Internalized Δ365 receptor localizes to intracellular endosomal compartments. Cells of the MATα GAL1-STE3Δ365(3xHA) strain NDY1181 were cultured and treated with a-factor as described for Fig. 1. Culture aliquots were removed for indirect immunofluorescence analysis just before the addition of a-factor and 45 min after a-factor addition. In addition, as control for the specificity of the HA.11 mAb an aliquot of a culture of the MATα ste3Δ::LEU2 strain NDY343 was processed in parallel (no HA). Cells were fixed and processed for indirect immunofluorescence analysis as described (Materials and Methods). The top row shows the fluorescent signal (red) that corresponds to HA-tagged Δ365 receptor. In addition to showing the receptor signal (red) from the same cells, the middle panel also shows the fluorescent signal (green) deriving from detection of the vacuolar membrane protein alkaline phosphatase.

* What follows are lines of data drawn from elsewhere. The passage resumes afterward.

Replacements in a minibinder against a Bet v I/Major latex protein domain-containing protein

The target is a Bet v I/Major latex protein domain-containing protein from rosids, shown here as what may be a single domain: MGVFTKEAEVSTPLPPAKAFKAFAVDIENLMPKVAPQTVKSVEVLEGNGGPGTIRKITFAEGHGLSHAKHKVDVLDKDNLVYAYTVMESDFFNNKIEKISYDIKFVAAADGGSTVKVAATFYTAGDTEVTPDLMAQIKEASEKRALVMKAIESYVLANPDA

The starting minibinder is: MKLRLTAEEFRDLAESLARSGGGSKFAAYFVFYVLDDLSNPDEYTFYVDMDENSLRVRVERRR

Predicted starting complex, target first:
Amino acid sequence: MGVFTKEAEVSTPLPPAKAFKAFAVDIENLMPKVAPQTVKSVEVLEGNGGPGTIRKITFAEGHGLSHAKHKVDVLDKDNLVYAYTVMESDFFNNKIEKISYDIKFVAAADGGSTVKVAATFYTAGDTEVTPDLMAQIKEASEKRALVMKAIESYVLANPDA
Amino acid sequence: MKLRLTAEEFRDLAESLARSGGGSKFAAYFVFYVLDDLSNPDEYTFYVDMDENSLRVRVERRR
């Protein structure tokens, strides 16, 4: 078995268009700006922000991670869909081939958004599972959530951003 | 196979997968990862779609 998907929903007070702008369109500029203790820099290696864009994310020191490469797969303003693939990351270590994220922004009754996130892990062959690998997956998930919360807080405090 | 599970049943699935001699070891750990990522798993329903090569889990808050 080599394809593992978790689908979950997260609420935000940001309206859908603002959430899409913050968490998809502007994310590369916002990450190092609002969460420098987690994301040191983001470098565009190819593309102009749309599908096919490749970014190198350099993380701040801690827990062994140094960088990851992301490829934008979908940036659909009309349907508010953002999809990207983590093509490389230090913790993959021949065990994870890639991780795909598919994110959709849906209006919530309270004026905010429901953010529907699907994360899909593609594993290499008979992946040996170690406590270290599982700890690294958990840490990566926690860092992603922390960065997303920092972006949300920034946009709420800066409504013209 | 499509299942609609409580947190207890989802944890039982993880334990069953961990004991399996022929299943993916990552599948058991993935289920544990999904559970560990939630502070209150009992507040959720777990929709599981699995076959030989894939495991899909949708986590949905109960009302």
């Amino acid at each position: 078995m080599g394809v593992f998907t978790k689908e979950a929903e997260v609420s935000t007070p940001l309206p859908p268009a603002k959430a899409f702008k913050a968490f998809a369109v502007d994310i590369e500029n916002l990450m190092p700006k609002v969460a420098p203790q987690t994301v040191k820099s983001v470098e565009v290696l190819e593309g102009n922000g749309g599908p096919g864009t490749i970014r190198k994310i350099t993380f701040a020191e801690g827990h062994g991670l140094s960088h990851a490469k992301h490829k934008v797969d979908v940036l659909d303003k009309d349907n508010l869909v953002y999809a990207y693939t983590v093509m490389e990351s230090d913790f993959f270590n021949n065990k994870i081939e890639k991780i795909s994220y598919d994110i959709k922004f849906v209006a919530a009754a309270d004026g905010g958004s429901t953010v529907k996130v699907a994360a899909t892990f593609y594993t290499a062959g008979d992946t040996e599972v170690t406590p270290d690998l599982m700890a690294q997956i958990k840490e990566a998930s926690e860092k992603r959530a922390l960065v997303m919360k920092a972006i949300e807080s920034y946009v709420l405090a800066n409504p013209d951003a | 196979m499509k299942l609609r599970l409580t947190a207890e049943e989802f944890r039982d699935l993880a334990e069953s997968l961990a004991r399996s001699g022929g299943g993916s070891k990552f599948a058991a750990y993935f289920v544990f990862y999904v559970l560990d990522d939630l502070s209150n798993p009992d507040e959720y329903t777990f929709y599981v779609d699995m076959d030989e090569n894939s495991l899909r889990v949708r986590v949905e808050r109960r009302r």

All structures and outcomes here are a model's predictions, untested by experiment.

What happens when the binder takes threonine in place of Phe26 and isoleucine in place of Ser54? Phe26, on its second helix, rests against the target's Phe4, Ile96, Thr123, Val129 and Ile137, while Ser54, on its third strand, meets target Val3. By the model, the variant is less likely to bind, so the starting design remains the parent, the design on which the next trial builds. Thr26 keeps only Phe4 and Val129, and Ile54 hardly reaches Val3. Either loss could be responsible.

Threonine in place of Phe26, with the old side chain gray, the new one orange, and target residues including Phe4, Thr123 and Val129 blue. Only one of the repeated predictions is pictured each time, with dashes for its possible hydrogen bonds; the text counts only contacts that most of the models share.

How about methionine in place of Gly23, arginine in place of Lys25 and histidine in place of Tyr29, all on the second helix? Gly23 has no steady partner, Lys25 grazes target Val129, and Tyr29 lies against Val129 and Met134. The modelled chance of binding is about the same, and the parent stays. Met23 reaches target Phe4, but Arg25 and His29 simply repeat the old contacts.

In the bottom row, displaying Nomarski images of the same cells, the vacuole appears as an apparent depression in the cell surface.

Figure 3

Internalized Δ365 receptor returns to the cell surface after removal of a-factor ligand from the culture medium. Cells of the MATα GAL1-STE3Δ365 strain NDY349 were cultured and treated for 45 min with a-factor as described for Fig. 1. After the a-factor treatment, cells were washed and resuspended in fresh medium, either lacking or containing a-factor (see Materials and Methods). Culture aliquots were removed before the initial treatment with a-factor, after the a-factor treatment, and at the indicated times after the restoration of the cells to culture, either in the presence or absence of a-factor. To assess the surface localization of the receptor at these timepoints, intact cells were treated with extracellular proteases and extracts were prepared as described (Materials and Methods). Finally, extracts were subjected to SDS-PAGE and Western analysis with Ste3p-specific antibodies.

Figure 5

a-factor produces effects on wild-type Ste3p consistent with induced recycling. After a 90-min period of galactose-induced receptor expression, cultures of GAL1-STE3 MATα cells were treated with glucose (3%) to repress further synthesis and simultaneously treated either with a-factor, or mock-treated in parallel. At the indicated times thereafter, aliquots removed from the culture at the indicated times were subjected to the intact cell protease-shaving protocol (see Materials and Methods). Finally, protein extracts were subjected to SDS-PAGE and then Western analysis with Ste3p-specific antibodies. (A) Effects of a-factor on Ste3p turnover and distribution. Cells of the wild-type GAL1-STE3 MATα strain NDY341 were treated as described above. (B) The effects of a-factor on Ste3p turnover and distribution are not secondary to induced pheromone signaling. Wild-type (NDY341) and ste4Δ (NDY1206) cells were treated as described above.

Figure 4

Cell surface return of internalized Δ365 and 3K→R receptors. (A) Energy-dependent recycling of Ste3Δ365p. MATα GAL1-STE3Δ365 cells of strain NDY349 were cultured and treated with a-factor as described for Fig. 1. After the 45-min a-factor treatment, cells were collected and the intact cells were preparatively digested with extracellular proteases in the presence of energy poisons (10 mM sodium azide and 10 mM potassium fluoride). The shaved cells were then collected by centrifugation and restored to culture in fresh medium either lacking or containing the energy poisons. Culture aliquots were removed either before the initial treatment with a-factor, after the a-factor treatment, and at the indicated times after the restoration of the shaved cells to culture. Surface localization of the receptor at these timepoints was assessed via the intact cell proteolysis protocol (Materials and Methods). Finally, extracts were subjected to SDS-PAGE and Western analysis with Ste3p-specific antibodies. (B) Energy-dependent recycling of Ste3(3K→R)p. Cells of the MATα GAL1-STE3(3K→R) strain NDY841were cultured, treated with a-factor, and processed as described for A.